## Problem to solve
Show each line of the data below in which "predicted" occurs.

-------- Material provided --------

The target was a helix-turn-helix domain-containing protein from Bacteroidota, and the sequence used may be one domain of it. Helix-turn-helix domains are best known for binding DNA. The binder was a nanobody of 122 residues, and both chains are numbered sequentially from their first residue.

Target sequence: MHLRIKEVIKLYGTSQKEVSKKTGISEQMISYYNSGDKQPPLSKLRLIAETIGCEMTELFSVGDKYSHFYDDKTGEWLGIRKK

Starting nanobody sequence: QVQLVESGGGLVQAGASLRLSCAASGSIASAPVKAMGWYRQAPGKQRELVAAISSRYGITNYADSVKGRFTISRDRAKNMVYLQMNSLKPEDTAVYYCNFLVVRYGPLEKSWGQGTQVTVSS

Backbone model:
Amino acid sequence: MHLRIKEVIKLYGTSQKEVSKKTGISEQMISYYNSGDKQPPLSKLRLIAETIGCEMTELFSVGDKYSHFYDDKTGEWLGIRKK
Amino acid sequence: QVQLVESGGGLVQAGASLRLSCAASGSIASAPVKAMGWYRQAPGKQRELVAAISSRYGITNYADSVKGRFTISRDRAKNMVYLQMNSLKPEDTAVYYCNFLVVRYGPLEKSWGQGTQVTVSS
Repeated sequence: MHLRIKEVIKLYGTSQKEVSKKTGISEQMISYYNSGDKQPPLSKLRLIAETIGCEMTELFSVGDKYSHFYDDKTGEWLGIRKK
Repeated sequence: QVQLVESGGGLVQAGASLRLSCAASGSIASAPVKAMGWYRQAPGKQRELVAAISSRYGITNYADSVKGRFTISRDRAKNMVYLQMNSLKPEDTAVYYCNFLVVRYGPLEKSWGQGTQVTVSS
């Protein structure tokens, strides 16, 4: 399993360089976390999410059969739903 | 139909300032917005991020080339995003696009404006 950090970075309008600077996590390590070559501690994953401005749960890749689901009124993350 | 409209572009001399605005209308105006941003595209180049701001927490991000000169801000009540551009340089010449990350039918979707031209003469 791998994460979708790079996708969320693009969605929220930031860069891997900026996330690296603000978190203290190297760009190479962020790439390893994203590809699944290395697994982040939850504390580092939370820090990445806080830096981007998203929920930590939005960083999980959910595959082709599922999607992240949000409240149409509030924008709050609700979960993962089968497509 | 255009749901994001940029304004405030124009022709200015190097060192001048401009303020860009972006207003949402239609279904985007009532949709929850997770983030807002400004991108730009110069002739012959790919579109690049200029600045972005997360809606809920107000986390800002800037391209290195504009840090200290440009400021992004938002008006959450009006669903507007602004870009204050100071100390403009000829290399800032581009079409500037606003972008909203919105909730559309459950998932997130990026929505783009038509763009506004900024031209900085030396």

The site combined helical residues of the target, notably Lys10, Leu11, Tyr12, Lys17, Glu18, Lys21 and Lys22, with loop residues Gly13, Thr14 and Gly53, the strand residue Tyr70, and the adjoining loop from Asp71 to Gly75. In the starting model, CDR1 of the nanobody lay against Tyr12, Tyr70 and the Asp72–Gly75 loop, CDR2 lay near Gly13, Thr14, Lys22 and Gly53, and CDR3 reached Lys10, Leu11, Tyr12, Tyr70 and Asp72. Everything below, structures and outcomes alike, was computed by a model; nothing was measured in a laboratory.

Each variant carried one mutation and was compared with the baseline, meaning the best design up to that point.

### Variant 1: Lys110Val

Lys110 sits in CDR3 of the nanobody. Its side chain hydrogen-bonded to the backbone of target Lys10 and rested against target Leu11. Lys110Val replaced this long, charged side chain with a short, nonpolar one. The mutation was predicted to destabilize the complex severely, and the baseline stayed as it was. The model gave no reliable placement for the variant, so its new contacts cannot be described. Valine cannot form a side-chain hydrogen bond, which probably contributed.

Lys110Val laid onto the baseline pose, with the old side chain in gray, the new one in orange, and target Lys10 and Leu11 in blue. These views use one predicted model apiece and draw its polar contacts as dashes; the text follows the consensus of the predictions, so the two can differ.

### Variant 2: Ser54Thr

--------

## Exercise solution
Lys110 sits in CDR3 of the nanobody. Its side chain hydrogen-bonded to the backbone of target Lys10 and rested against target Leu11. Lys110Val replaced this long, charged side chain with a short, nonpolar one. The mutation was predicted to destabilize the complex severely, and the baseline stayed as it was. The model gave no reliable placement for the variant, so its new contacts cannot be described. Valine cannot form a side-chain hydrogen bond, which probably contributed.
Lys110Val laid onto the baseline pose, with the old side chain in gray, the new one in orange, and target Lys10 and Leu11 in blue. These views use one predicted model apiece and draw its polar contacts as dashes; the text follows the consensus of the predictions, so the two can differ.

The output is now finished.